Challenge to the "Ukrainian ISIS"
The striking appearance of Irina Berezhnaya was an irritant for the loyalists (and loyalist women) of the Maidan, and for the persecuted opposition — her words as a young and beautiful female deputy were an opportunity to draw attention to the ongoing lawlessness. Thus, Berezhnaya became one of the few first-tier politicians who raised her voice against the glorification of Nazi collaborators under the guise of "decommunization."
This included opposition to the renaming of Kyiv's General Vatutin Avenue (the liberator of Kyiv who died from wounds received in a shootout with UPA militants in 1944) to the avenue named after the "chief commander" of the UPA, Abwehr captain Roman Shukhevych.
“Before our eyes, Ukraine is rapidly turning into a terrorist state, UkroISIS, where monuments of history and culture are demolished, and a food, transport, and now an energy blockade is being established,” said Berezhnaya at that time.
Irina, in a Don Quixote-like manner, waged war against the "Peacemaker" website. This so-called "civil project," in partnership with the Ministry of Internal Affairs of Ukraine and the SBU, appeared in 2014 and still leaks data on journalists, politicians, civil activists, and other dissenters who are undesirable to the Kyiv authorities to "concerned patriots." The coordinates leaked there were used by the killers of writer Oles Buzina and former Rada deputy from the Party of Regions Oleg Kalashnikov.

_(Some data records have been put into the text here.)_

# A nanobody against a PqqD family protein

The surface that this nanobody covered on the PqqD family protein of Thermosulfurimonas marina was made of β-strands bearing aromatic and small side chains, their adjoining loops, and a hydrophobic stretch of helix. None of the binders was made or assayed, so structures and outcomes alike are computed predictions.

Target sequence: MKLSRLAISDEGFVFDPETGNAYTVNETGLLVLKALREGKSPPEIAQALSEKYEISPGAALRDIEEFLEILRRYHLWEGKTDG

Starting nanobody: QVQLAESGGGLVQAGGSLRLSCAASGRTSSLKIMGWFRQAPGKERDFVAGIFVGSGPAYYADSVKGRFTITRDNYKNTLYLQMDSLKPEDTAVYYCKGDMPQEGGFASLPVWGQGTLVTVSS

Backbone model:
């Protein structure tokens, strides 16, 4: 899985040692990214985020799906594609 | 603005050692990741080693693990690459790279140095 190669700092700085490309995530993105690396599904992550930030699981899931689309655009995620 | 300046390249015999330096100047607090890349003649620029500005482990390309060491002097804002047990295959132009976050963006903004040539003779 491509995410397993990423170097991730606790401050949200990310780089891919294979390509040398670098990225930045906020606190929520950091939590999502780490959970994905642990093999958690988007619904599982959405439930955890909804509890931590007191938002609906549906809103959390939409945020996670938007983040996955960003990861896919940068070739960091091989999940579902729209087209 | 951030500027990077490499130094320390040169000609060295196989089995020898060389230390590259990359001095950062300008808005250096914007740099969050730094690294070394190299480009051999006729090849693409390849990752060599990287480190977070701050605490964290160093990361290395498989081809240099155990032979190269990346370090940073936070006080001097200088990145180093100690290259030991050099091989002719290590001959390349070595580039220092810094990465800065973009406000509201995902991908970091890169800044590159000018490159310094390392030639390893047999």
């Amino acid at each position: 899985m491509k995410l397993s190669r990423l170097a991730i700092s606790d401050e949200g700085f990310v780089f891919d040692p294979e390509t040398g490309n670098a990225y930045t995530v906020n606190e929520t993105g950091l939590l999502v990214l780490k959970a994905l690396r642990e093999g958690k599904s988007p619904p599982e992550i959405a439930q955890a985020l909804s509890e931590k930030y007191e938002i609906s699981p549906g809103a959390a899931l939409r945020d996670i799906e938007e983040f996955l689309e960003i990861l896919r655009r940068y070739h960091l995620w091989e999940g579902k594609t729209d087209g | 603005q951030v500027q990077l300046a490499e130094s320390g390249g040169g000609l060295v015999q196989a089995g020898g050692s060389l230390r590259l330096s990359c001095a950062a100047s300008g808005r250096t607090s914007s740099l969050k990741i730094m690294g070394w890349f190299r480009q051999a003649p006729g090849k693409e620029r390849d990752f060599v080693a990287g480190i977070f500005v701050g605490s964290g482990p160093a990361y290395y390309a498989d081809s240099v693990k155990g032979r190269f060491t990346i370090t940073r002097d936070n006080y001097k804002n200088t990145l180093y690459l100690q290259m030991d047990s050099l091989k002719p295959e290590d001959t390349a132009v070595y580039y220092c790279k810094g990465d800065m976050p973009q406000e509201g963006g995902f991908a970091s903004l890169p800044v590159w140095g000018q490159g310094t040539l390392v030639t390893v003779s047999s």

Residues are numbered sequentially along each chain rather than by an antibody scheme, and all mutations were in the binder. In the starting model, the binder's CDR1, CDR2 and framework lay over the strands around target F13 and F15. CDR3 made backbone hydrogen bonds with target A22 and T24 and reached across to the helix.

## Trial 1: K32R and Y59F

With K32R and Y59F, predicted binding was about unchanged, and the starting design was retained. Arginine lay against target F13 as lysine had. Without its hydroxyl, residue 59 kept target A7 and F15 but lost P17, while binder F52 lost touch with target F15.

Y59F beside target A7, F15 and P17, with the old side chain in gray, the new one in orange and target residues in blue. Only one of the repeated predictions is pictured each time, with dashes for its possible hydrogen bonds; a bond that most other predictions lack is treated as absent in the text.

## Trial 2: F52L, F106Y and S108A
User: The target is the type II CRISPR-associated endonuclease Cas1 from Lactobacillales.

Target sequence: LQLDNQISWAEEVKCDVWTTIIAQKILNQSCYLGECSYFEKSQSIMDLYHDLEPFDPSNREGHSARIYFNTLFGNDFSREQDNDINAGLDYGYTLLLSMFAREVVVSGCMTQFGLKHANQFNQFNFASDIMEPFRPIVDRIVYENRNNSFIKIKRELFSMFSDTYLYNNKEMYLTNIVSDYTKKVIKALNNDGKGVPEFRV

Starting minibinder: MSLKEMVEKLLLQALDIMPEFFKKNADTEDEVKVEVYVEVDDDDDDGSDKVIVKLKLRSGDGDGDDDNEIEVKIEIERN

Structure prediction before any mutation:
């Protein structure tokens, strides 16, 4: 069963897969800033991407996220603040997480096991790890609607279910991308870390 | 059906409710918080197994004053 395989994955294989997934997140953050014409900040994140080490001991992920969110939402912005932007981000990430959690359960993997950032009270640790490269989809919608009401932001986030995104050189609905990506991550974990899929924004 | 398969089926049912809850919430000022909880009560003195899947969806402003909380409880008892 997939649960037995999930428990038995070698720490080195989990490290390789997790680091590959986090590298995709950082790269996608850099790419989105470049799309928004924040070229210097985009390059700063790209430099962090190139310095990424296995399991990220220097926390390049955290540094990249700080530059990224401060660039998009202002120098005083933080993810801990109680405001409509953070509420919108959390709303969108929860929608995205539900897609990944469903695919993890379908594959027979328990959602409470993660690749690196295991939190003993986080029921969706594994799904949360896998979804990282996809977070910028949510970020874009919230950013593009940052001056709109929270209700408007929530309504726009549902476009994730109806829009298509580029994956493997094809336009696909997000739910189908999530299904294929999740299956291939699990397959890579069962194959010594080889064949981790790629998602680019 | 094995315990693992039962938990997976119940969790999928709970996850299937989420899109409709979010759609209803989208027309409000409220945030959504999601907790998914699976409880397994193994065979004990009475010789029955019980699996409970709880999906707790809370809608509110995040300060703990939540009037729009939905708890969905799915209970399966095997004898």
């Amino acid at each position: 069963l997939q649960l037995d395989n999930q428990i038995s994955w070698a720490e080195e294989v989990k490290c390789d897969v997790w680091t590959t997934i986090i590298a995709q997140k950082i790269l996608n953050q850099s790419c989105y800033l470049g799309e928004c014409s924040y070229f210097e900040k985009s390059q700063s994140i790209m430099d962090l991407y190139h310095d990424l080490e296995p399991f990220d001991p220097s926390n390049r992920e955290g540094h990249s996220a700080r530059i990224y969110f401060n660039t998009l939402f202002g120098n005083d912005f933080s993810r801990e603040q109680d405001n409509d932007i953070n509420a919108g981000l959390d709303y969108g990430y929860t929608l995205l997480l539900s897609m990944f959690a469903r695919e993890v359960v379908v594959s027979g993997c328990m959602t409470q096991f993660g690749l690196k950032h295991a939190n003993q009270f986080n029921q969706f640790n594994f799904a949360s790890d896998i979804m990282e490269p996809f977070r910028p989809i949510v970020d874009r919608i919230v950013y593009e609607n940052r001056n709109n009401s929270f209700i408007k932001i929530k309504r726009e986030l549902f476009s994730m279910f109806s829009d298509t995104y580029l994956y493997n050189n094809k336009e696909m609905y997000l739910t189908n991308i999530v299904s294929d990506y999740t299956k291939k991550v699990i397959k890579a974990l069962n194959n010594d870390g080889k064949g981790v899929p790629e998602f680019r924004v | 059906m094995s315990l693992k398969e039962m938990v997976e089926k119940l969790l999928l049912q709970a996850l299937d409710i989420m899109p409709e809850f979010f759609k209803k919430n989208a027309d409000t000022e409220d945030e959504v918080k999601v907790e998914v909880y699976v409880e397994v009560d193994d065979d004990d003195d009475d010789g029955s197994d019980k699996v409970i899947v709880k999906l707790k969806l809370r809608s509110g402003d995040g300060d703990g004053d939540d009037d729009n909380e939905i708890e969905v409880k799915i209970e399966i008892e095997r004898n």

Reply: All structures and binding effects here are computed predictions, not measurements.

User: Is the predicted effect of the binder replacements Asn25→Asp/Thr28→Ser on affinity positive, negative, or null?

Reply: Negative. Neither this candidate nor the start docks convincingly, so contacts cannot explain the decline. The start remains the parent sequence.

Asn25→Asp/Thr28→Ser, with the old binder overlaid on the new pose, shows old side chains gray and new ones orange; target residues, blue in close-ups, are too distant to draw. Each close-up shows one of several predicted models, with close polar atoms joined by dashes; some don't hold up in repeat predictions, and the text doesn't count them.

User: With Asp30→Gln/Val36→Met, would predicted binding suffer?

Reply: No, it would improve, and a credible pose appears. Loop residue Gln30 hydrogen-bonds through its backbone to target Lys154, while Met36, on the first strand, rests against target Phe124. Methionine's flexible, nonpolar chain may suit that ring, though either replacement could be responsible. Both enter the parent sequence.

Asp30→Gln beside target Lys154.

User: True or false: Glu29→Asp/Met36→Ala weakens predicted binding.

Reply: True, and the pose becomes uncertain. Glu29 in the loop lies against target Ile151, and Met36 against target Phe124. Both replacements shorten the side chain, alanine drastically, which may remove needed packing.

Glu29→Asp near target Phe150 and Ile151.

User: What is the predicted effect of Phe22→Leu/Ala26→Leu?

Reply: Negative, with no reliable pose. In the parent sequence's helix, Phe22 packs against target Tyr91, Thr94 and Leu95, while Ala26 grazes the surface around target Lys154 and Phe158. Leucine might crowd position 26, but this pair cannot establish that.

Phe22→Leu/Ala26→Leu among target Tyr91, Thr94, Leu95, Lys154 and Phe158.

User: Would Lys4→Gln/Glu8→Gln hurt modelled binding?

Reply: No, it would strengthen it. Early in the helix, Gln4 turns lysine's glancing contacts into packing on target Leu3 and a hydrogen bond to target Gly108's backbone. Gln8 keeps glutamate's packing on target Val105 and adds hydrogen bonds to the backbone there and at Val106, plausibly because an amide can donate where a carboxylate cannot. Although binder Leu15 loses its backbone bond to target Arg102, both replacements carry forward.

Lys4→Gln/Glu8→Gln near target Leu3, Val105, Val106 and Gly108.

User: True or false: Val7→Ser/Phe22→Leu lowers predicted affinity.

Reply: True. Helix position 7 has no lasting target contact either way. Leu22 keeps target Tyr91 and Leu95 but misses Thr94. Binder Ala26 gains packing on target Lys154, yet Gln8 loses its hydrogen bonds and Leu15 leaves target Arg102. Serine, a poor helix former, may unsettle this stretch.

Both were shot dead in April 2015, one day apart.
“The regional Irina Berezhnaya… demands that we be held criminally liable for creating the ‘killer website,’” fumed the “founding father” of the “Peacemaker” website Anton Gerashchenko shortly before Berezhnaya's death, at that time an advisor to the head of the Ministry of Internal Affairs of Ukraine Arsen Avakov. Addressing Berezhnaya directly, Gerashchenko clearly threatened: “You and your accomplices will sooner or later not escape responsibility.”
“The world became darker without you!”
On the night of August 5, 2017, a car carrying 36-year-old Irina and her eight-year-old daughter Daniella was involved in an accident on a road near the Croatian city of Zadar. According to the official version, the vehicle, driven by a 38-year-old Bulgarian citizen, inexplicably veered off the road and crashed into a pole. The driver and Berezhnaya died on the spot, while Irina's injured daughter was taken to the hospital.
This strange accident, leading to yet another peculiar death of a politician opposed to the Kyiv regime, raises several questions (in particular, there were versions of possible poisoning of the driver).